··· THE INPUT
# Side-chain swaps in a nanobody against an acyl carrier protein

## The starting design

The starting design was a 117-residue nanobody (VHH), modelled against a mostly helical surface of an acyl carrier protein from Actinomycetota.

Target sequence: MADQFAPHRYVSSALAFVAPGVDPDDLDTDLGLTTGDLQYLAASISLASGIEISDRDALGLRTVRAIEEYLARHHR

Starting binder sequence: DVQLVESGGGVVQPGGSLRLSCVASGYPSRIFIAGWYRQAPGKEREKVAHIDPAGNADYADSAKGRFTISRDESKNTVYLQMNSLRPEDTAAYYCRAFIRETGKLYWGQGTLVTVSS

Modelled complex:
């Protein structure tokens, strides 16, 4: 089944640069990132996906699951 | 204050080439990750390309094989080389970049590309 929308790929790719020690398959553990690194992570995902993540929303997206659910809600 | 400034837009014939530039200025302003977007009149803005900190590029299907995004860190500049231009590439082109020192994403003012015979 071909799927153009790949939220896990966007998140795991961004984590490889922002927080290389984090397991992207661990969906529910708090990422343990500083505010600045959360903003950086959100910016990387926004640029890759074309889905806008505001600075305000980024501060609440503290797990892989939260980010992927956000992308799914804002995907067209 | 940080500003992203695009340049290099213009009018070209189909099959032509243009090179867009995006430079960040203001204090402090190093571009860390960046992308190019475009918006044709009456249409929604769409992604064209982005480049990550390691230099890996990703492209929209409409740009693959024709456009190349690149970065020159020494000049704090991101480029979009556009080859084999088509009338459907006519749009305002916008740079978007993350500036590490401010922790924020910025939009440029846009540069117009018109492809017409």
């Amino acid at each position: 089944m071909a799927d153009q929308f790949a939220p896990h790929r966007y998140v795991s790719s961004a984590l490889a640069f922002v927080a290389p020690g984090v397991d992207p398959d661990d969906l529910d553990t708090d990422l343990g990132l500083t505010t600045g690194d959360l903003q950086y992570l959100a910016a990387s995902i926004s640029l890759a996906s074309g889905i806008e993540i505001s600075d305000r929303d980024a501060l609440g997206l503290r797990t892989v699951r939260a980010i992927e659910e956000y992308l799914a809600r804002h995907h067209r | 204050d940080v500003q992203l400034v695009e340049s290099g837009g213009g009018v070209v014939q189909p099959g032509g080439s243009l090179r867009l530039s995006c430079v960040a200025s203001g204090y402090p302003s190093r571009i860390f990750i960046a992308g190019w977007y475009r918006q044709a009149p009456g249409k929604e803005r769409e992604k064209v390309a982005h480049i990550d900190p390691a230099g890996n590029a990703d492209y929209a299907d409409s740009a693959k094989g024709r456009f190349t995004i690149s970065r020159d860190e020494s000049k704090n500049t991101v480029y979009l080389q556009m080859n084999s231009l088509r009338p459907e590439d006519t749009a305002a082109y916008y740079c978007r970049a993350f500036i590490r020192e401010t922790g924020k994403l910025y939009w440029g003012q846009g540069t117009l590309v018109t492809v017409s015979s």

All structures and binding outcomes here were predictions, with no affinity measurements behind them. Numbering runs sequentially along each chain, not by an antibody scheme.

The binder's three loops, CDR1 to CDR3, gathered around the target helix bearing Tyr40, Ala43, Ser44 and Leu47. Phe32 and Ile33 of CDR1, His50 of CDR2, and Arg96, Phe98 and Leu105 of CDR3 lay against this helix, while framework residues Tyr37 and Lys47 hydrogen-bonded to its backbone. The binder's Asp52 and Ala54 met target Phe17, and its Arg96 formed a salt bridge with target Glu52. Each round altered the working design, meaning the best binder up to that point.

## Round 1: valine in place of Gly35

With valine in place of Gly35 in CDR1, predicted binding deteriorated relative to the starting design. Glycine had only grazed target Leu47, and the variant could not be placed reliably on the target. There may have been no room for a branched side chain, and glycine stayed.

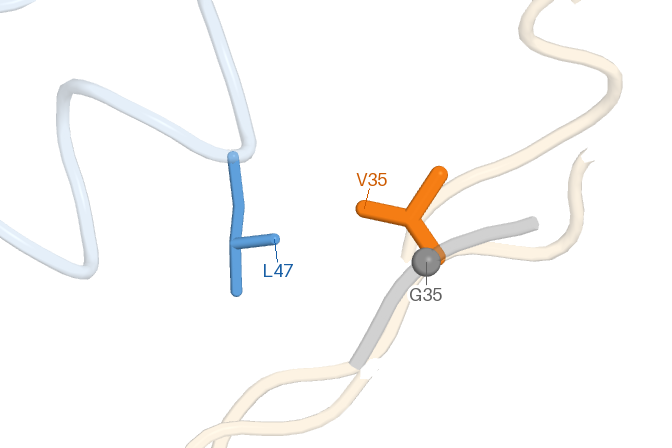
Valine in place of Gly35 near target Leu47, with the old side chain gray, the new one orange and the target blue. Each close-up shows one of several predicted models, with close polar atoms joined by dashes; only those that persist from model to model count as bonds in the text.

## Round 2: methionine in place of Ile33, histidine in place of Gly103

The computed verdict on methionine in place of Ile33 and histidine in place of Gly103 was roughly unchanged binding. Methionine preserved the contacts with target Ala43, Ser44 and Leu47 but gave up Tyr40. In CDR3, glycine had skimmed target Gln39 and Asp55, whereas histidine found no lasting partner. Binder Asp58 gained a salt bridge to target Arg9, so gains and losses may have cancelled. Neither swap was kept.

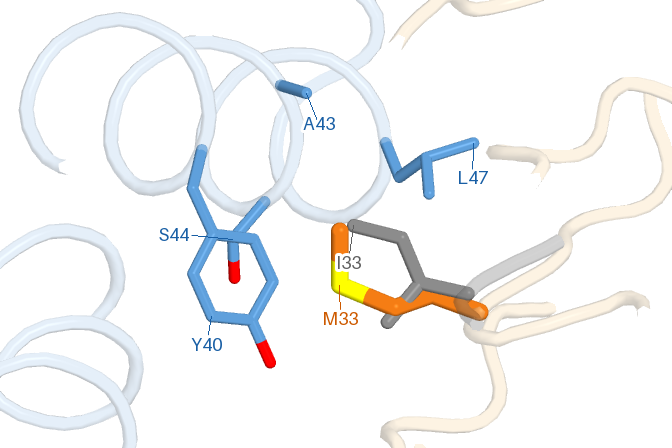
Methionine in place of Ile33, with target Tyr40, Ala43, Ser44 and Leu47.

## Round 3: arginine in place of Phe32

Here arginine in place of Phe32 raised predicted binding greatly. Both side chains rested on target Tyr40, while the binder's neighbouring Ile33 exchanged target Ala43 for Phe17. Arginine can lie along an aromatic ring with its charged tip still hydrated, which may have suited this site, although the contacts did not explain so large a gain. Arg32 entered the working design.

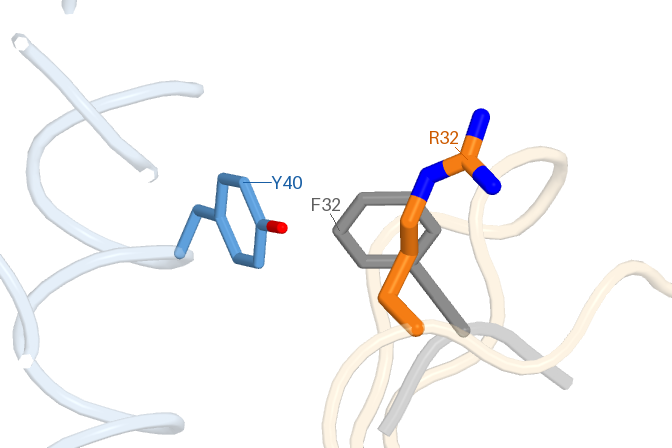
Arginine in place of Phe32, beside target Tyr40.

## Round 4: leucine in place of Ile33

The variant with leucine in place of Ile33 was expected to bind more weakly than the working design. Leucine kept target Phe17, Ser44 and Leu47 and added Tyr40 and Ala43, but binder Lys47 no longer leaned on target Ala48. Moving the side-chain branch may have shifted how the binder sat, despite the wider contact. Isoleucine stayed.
······
··· THE INPUT
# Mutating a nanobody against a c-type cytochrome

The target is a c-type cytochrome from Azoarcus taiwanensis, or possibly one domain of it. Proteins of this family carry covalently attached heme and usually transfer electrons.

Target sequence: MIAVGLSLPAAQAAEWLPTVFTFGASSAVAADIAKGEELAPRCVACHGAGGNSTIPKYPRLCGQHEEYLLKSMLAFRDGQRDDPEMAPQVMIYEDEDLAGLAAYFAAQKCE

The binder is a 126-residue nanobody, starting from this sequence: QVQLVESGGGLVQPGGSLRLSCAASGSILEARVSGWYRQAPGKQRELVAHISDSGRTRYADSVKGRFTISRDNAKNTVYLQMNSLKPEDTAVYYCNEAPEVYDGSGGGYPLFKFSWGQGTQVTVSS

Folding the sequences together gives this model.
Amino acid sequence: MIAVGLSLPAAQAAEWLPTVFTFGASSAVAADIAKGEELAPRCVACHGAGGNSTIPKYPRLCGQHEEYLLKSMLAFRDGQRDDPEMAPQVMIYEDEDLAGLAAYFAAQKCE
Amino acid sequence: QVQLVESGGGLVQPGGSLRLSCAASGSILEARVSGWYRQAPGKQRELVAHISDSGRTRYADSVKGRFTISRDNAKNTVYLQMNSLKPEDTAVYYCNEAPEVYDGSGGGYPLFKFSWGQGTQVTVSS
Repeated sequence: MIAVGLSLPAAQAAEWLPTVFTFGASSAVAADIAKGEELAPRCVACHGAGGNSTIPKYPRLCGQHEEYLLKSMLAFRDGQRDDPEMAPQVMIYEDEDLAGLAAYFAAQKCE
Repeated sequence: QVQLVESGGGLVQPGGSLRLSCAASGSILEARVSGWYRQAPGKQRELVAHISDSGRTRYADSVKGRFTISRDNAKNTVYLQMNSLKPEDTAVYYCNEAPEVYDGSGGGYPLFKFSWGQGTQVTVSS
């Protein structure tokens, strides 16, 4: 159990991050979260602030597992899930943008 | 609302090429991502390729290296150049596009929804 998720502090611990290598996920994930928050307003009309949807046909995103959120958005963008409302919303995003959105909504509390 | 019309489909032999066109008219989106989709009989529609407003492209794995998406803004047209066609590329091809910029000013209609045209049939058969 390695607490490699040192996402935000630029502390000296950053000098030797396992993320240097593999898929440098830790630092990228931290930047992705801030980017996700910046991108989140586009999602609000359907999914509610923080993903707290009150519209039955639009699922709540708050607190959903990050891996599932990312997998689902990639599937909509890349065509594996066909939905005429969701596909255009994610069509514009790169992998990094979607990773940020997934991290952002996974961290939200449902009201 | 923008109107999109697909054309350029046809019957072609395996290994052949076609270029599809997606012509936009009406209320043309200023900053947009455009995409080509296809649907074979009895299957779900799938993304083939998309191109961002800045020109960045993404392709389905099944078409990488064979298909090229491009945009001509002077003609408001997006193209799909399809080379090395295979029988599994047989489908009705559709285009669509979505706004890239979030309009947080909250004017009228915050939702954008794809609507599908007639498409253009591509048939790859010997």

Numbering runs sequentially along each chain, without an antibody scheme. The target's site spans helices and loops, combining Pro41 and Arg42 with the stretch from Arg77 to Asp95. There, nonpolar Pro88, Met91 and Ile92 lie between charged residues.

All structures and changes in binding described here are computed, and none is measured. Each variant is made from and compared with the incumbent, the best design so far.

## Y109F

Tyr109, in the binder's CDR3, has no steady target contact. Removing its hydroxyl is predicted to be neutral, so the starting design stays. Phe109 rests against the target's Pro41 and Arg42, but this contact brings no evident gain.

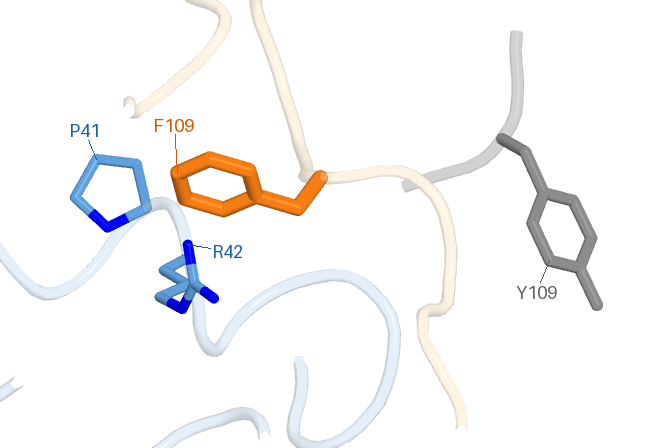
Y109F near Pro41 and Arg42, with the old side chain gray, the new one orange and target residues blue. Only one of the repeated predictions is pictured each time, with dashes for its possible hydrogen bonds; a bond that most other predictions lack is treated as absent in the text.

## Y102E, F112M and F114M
······
## WHAT YOU WILL DO
Copy, exactly and only, the lines above that begin with the one containing "Arginine in place of Phe32, beside" and finish with the one containing "The variant with".

## RESULT OF THE TASK
Arginine in place of Phe32, beside target Tyr40.

## Round 4: leucine in place of Ile33

The variant with leucine in place of Ile33 was expected to bind more weakly than the working design. Leucine kept target Phe17, Ser44 and Leu47 and added Tyr40 and Ala43, but binder Lys47 no longer leaned on target Ala48. Moving the side-chain branch may have shifted how the binder sat, despite the wider contact. Isoleucine stayed.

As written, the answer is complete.